Recent advances in congenital ichthyoses

Purpose of review In 2010, a new classification of the congenital ichthyoses was published. At the time, the causative genes were known in many but not all instances. The goal of this review is to provide an update on molecular and clinical findings in congenital ichthyosis and to revise evidence-based and emerging treatments. Recent findings Mutations in genes encoding for desmosomal components have recently been shown to cause three clinically overlapping entities: peeling skin disease; severe dermatitis, multiple allergies and metabolic wasting syndrome; and Netherton syndrome.

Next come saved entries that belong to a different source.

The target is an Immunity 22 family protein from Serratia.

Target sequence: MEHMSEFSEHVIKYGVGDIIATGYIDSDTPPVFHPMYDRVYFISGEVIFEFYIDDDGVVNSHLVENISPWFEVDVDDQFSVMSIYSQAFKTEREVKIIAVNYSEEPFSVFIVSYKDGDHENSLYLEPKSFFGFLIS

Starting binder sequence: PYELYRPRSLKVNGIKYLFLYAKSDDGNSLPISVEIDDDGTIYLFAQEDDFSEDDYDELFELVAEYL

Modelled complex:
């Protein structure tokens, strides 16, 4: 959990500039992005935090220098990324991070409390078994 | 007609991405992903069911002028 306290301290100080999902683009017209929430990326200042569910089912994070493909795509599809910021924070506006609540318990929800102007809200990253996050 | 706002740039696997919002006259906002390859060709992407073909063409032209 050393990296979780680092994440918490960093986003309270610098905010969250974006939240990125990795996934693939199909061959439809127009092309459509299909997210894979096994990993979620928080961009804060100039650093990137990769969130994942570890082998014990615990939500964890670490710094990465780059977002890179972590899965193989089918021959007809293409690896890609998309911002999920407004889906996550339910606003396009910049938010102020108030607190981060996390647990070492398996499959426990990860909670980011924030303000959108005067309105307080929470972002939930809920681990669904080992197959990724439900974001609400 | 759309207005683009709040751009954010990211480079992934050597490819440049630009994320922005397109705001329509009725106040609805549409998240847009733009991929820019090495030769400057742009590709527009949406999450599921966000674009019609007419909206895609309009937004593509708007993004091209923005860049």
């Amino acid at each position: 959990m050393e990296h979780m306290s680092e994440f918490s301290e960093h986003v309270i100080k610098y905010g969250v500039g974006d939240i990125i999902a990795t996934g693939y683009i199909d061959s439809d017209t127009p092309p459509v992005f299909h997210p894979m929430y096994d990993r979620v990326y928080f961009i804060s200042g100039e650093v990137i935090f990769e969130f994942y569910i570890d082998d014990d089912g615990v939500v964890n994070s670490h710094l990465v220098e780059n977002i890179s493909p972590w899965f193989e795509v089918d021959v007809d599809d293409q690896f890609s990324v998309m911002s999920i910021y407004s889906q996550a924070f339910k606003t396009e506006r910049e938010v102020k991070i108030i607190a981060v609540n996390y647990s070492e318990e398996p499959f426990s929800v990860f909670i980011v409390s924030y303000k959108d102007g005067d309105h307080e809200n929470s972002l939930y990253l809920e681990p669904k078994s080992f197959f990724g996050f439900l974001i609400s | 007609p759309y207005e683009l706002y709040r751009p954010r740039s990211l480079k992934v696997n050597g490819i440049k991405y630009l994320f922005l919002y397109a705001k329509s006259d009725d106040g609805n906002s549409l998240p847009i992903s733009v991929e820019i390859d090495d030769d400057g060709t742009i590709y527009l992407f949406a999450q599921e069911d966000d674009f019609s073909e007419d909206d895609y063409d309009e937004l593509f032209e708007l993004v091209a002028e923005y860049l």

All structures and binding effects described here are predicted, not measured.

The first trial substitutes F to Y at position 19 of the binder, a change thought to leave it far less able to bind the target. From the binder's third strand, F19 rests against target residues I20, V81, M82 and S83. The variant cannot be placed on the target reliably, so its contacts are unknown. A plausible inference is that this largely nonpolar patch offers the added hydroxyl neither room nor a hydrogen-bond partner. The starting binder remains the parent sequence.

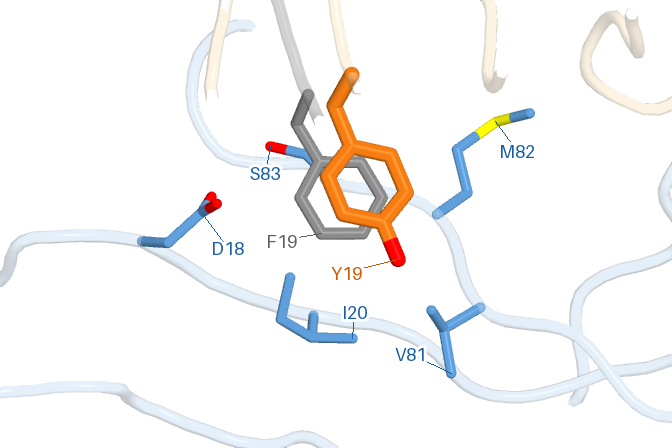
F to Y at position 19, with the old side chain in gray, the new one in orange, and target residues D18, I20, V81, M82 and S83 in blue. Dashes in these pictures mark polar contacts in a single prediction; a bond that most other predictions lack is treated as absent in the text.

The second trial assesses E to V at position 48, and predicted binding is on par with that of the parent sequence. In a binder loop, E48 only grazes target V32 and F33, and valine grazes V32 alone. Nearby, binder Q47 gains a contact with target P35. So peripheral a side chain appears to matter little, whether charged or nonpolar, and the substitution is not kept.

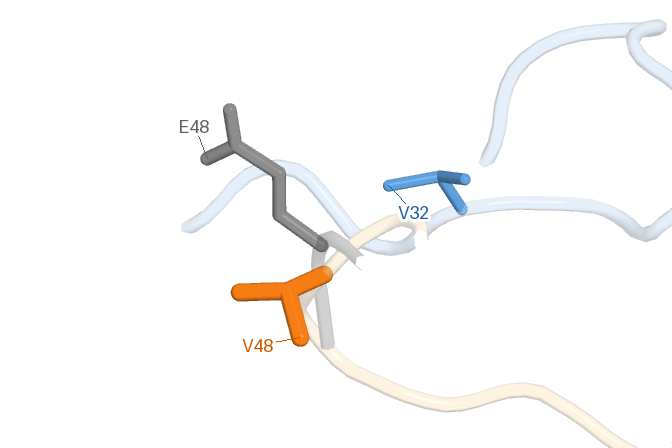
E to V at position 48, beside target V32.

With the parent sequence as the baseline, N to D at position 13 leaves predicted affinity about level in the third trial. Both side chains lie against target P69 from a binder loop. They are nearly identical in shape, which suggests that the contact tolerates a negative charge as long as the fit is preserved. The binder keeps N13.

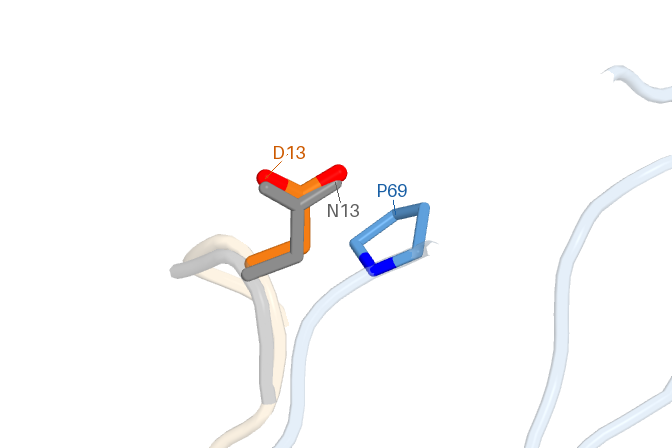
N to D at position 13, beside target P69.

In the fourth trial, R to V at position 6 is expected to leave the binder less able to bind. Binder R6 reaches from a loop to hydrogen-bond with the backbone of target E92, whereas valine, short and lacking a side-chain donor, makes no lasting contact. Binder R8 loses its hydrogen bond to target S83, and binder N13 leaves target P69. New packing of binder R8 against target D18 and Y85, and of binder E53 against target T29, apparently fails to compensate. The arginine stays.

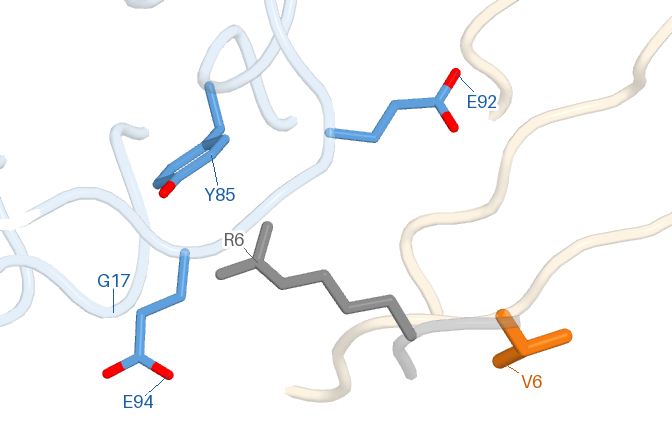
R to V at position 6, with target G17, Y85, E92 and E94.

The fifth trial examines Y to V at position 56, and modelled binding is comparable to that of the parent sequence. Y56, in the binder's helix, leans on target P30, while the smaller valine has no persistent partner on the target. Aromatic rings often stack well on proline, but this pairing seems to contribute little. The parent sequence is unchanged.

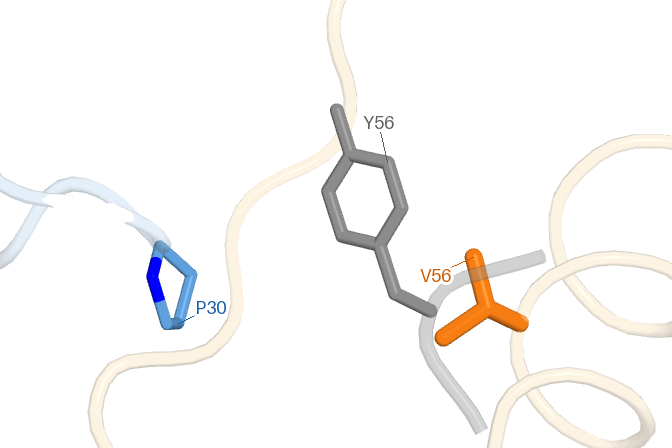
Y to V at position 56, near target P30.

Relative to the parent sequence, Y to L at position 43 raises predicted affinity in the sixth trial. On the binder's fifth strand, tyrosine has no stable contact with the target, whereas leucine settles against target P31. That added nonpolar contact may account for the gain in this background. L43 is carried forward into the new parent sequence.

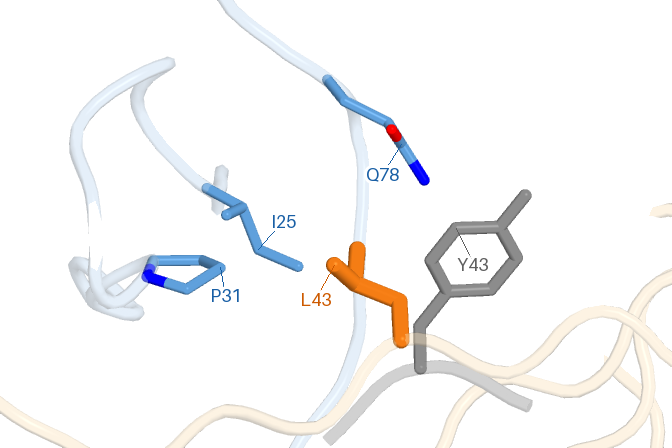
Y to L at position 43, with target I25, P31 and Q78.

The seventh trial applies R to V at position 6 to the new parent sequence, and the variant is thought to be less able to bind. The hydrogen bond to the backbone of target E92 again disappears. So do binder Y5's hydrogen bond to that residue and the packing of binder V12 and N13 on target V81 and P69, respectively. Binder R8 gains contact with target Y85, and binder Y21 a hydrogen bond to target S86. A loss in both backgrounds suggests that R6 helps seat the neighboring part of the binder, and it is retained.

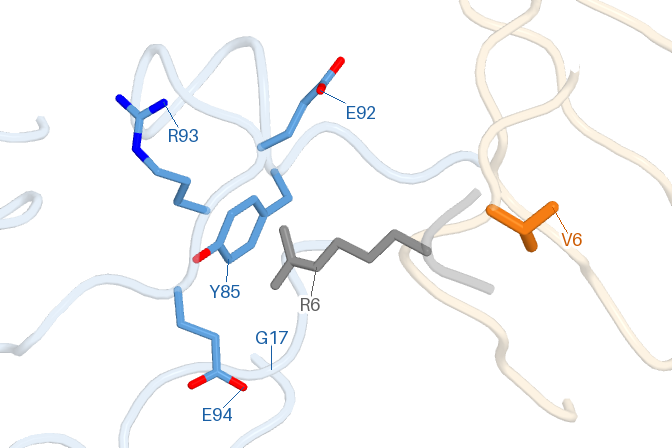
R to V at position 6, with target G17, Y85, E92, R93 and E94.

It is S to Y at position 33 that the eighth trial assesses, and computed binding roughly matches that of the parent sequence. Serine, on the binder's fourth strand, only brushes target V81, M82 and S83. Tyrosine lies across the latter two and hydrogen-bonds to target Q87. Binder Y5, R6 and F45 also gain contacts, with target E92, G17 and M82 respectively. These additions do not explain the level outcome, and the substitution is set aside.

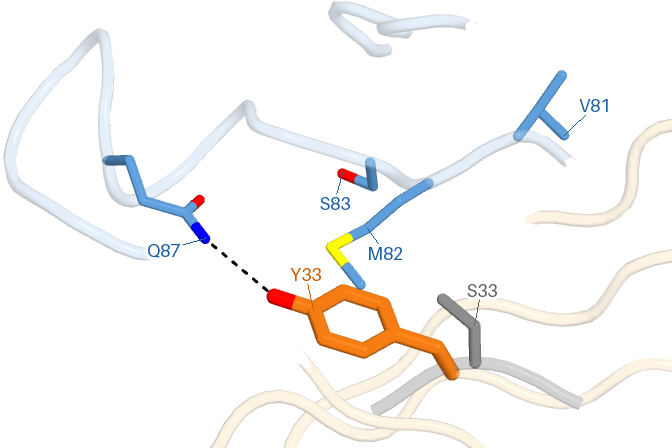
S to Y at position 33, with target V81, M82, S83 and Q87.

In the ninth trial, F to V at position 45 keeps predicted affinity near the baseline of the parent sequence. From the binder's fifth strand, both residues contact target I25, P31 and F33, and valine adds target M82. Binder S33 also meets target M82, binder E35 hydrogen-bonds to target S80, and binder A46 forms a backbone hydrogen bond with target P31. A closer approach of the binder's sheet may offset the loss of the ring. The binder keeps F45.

Mutations in keratin 10 have been identified as the cause of ichthyosis with confetti, a rare form of ichthyosis characterized by severe erythroderma in which healthy spots gradually develop since childhood. There is no curative treatment for the congenital ichthyoses. A recent systematic review of randomized clinical trials of ichthyosis treatments revealed that research evidence of therapy is poor. Summary The expanding phenotype and genotype of the ichthyoses facilitates accurate clinical diagnosis and permits a deeper knowledge of the epidermal pathophysiology. Although curative treatment is yet to come, N-acetylcysteine has recently been added to the therapeutic armamentarium and topical enzyme replacement therapy has emerged as a promising alternative in TG1-deficient individuals.